Die große Steinmeyer-Orgel war 35 Jahre ihr Instrument
Ein Vorspiel in der Ottenheimer Dorfkirche führte zu einem Stipendium, das ihr das Studium bis zur A-Prüfung in Berlin ermöglichte. Der Vater reagierte zunächst skeptisch: "Du wirst das Wasser an die Supp’ net verdiene." Doch die Mutter befürwortete den Plan mit den Worten: "Lass das Kind, es wird sonst nie glücklich!" Nach dem Studium übernahm Christel Hüttner die A-Stelle in Kitzingen, wo sie 35 Jahre lang blieb. Die Bedingungen waren gut, die große Steinmeyer-Orgel "ihr" Instrument.
Sie konnte neben den normalen Diensten und der Leitung des Posaunenchores zwei Mal im Jahr große Oratorien aufführen. Bis 2007 hatte die Paul-Eber-Kantorei mehr als 100 Mitglieder, berühmte Orchester waren da, namhafte Solisten. Aber auch danach ging es immer weiter: mit einer Vertretung der A-Stelle an St. Johannis in Schweinfurt oder der Leitung des Singkreises von St. Johannis in Würzburg bis heute.

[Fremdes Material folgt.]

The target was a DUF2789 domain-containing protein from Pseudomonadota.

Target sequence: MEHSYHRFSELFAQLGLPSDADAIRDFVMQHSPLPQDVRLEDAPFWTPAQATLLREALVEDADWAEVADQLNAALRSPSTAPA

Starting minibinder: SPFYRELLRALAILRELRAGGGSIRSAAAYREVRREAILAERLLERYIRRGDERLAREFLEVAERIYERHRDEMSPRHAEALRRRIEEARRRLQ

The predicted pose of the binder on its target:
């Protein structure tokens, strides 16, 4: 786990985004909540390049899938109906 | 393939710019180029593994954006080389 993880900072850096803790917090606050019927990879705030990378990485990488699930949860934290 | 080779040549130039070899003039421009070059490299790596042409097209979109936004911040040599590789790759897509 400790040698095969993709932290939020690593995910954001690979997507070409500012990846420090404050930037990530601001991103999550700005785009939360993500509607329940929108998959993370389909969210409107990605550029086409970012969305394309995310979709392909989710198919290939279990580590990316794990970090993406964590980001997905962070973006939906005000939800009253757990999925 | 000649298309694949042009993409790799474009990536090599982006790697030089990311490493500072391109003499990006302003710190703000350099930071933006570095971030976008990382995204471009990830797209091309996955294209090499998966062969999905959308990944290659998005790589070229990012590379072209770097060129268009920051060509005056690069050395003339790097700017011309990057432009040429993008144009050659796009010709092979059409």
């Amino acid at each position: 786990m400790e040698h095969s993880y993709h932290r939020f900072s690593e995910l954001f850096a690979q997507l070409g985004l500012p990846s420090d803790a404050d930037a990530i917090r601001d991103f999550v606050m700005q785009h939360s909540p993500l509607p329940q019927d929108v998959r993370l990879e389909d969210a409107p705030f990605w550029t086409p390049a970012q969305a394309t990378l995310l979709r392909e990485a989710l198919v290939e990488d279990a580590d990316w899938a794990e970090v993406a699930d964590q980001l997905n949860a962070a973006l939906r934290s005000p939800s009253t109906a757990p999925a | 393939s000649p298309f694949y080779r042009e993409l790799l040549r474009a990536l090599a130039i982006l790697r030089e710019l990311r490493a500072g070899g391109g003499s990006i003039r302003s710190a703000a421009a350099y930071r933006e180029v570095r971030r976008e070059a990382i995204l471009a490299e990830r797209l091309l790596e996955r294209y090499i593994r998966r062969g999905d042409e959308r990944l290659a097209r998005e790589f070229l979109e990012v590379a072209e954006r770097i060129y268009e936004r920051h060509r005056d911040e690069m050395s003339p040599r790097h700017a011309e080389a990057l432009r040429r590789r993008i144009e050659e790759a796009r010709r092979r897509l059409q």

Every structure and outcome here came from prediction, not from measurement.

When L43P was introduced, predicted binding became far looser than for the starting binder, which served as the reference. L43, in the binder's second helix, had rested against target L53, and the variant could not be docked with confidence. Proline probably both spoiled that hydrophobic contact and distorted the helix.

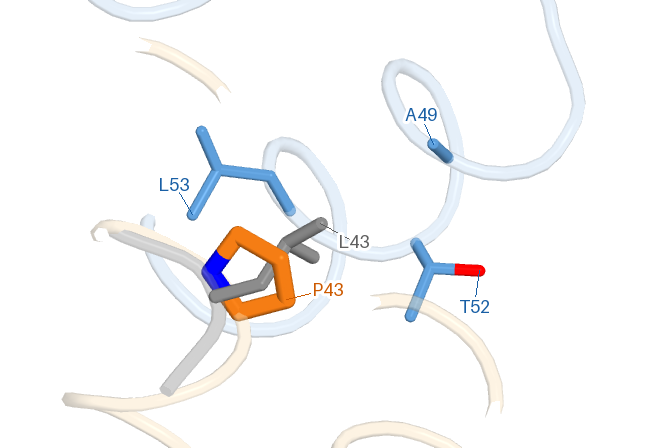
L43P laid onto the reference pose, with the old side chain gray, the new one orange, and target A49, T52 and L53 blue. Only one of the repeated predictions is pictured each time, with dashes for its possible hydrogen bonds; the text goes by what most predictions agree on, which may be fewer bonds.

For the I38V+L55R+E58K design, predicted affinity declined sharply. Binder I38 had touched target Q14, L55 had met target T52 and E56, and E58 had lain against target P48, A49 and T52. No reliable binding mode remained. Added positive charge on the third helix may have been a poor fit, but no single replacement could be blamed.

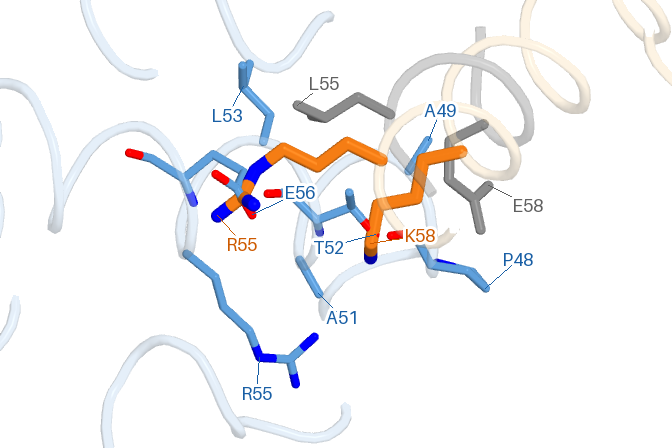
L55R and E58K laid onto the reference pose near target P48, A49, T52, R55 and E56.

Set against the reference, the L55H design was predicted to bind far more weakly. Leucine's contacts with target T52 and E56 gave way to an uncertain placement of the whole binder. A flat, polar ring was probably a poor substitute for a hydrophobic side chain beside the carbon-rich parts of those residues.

Für das große Oratorium von Haydn halten alle zusammen
Noch immer steht sie in regelmäßigem Kontakt mit dem Leiter des Konzertchors Darmstadt, Professor Wolfgang Seeliger, um sich mit ihm über interpretatorische Details auszutauschen. Das große Oratorium von Joseph Haydn wird mit dem Consortium Musicale aufgeführt, einem Orchester, in dem auch Lehrende und Studierende aus Würzburg unter der Leitung von Professor Herwig Zack spielen. Die Stadt Iphofen unterstützt die Aufführung großzügig, die katholische Kirchengemeinde St. Veit öffnet ihre Türen dafür – alle halten zusammen.